Disclaimer: I work at http://mailgun.net/

Sending is actually 1/3 of email. The other two are receiving and storing. :)

Even sending by itself is such a complicated beast that only a select few allow customers to do it properly, and to properly do sending you must have receiving end set up as well. Your deliverability goes up when you allow replies to the sending host. ESPs see replies as participation and it makes a difference. That's why we keep preaching: No more no-reply emails.

Another elephant in the room is spam. If you silently accept everything coming to your MX host, you're asking for it. That's how some email platforms do the receiving end. GMail can get away with this because they employ a small army of PhD's to deal with spam. To have manageable volumes of spam, you've got to be able to generate SMTP bounces for invalid addresses. The list of things to do in order to receive properly goes on and on. Hooking up incoming SMTP traffic to a Python function is the easiest part of receiving mails.

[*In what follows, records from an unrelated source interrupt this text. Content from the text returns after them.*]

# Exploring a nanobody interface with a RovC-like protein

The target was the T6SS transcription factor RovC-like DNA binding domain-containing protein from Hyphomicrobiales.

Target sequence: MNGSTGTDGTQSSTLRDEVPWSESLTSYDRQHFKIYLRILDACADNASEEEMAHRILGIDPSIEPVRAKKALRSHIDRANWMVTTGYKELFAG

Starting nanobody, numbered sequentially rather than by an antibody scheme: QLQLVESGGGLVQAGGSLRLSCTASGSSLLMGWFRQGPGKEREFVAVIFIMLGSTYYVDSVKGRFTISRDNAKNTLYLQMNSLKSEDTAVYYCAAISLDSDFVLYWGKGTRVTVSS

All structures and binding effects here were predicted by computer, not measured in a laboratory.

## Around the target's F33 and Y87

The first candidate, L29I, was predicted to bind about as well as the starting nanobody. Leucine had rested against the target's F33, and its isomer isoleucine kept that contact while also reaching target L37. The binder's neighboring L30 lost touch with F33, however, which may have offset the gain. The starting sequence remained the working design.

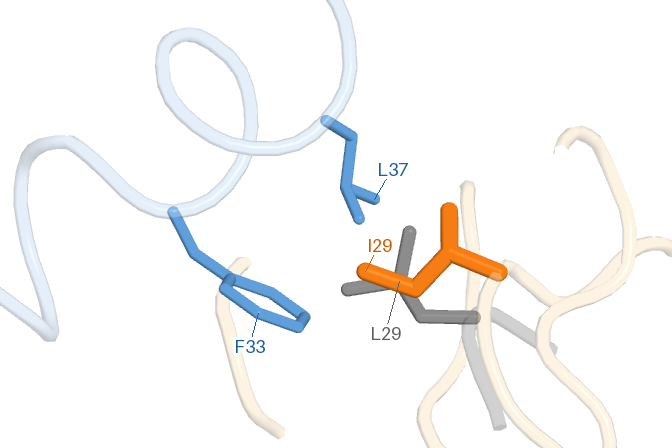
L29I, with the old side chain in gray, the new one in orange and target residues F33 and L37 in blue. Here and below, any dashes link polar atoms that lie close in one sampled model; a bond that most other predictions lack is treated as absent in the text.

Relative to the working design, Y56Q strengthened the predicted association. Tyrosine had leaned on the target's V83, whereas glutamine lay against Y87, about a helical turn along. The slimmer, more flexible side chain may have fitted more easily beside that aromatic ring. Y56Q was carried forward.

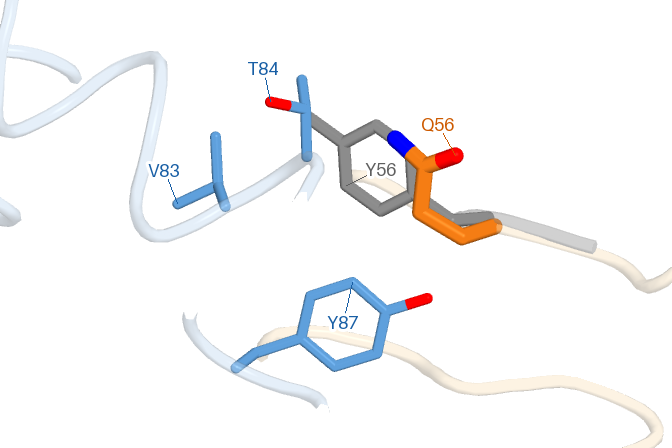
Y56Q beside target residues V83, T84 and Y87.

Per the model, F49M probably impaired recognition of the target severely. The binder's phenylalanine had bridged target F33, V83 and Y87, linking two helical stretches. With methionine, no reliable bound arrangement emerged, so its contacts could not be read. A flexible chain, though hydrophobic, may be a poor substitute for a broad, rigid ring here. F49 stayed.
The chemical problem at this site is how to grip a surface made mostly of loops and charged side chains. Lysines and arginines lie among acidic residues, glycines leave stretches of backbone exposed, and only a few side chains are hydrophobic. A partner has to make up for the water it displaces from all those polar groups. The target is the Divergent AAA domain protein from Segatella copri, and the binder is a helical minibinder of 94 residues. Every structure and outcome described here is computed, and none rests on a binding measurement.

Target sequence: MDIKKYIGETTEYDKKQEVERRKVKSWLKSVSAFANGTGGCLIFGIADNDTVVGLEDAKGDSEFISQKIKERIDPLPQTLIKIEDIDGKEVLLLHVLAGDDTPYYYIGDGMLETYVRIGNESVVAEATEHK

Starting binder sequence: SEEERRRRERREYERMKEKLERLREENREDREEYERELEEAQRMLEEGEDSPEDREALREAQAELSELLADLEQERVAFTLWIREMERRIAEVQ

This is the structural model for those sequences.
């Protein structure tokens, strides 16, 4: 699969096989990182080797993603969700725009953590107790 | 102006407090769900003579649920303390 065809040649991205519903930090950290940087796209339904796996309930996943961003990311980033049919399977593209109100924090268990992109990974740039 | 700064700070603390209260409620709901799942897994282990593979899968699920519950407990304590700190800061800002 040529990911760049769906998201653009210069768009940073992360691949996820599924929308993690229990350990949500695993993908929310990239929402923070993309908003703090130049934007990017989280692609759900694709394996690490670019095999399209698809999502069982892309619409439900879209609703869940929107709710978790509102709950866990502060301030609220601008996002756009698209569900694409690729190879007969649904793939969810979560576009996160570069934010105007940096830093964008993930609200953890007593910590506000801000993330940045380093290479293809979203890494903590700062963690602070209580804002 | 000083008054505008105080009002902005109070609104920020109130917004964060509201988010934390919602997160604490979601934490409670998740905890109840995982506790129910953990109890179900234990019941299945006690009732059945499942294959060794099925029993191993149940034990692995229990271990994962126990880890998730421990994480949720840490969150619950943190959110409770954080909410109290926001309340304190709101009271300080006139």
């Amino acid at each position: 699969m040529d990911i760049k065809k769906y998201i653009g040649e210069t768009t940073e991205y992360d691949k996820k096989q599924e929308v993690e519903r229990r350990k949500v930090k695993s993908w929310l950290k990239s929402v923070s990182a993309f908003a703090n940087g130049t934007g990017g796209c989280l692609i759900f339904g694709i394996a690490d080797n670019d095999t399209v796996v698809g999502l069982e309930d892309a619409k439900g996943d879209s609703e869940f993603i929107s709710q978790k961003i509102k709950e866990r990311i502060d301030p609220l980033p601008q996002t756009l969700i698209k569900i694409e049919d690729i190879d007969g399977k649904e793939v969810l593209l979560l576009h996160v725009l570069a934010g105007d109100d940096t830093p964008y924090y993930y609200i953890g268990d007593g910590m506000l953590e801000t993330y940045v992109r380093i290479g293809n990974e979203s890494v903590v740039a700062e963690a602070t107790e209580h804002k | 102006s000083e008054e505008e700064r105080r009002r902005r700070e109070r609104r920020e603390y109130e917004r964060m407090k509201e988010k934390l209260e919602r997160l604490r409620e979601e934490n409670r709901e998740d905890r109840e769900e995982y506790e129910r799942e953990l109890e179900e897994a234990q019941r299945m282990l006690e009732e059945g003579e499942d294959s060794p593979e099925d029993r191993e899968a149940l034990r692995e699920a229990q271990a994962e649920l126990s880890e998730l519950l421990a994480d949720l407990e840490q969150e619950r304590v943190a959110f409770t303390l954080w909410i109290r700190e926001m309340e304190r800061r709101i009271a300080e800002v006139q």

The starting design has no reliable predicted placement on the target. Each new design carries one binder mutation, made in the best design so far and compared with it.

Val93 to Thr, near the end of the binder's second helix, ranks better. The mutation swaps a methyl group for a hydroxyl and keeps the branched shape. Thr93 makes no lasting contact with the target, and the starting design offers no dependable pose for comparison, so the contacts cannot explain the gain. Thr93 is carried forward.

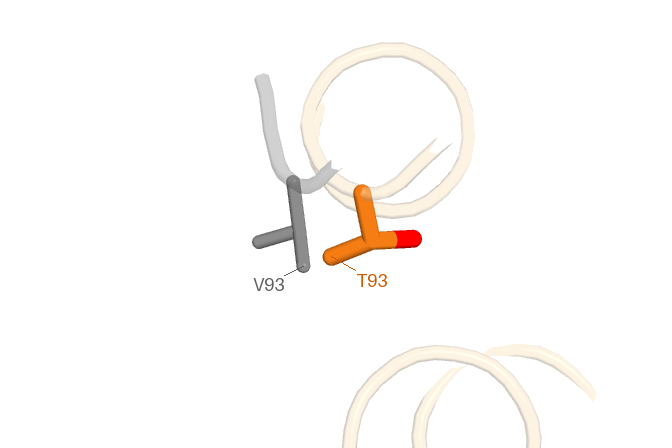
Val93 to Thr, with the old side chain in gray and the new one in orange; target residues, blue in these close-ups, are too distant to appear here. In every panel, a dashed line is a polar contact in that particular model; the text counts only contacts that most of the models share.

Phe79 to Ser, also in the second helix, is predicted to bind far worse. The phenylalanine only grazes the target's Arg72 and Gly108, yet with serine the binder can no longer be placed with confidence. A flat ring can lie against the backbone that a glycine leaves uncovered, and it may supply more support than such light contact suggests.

Long story short: if email is critical to your app, you have very limited options. Roll your own or sign up for Mailgun, which is basically a Gmail-like back-end which makes your application look and feel like a real email server to other ESPs, not a mass sender of $0.0001 emails. Mailgun also has other advantages like automatic cleanup of garbage MIME bodies - this always hits you hard in production, and standard MIME parsers for most languages won't cut it.


I really wish Mailgun.net was a nicer website. It's terrible of me, but I just can't take Mailgun seriously with such an.... amateur website, I just can't accept that it's a legitimate company. Postmark on the other hand (and mailchimp etc.) have really nice websites, it makes me want to use them.


Agreed 100%. We've been slacking on the web design fronts. Check out the design of our APIs instead! :) We invested all our attention to the queue, to maintaining high traffic quality and the parsing engines.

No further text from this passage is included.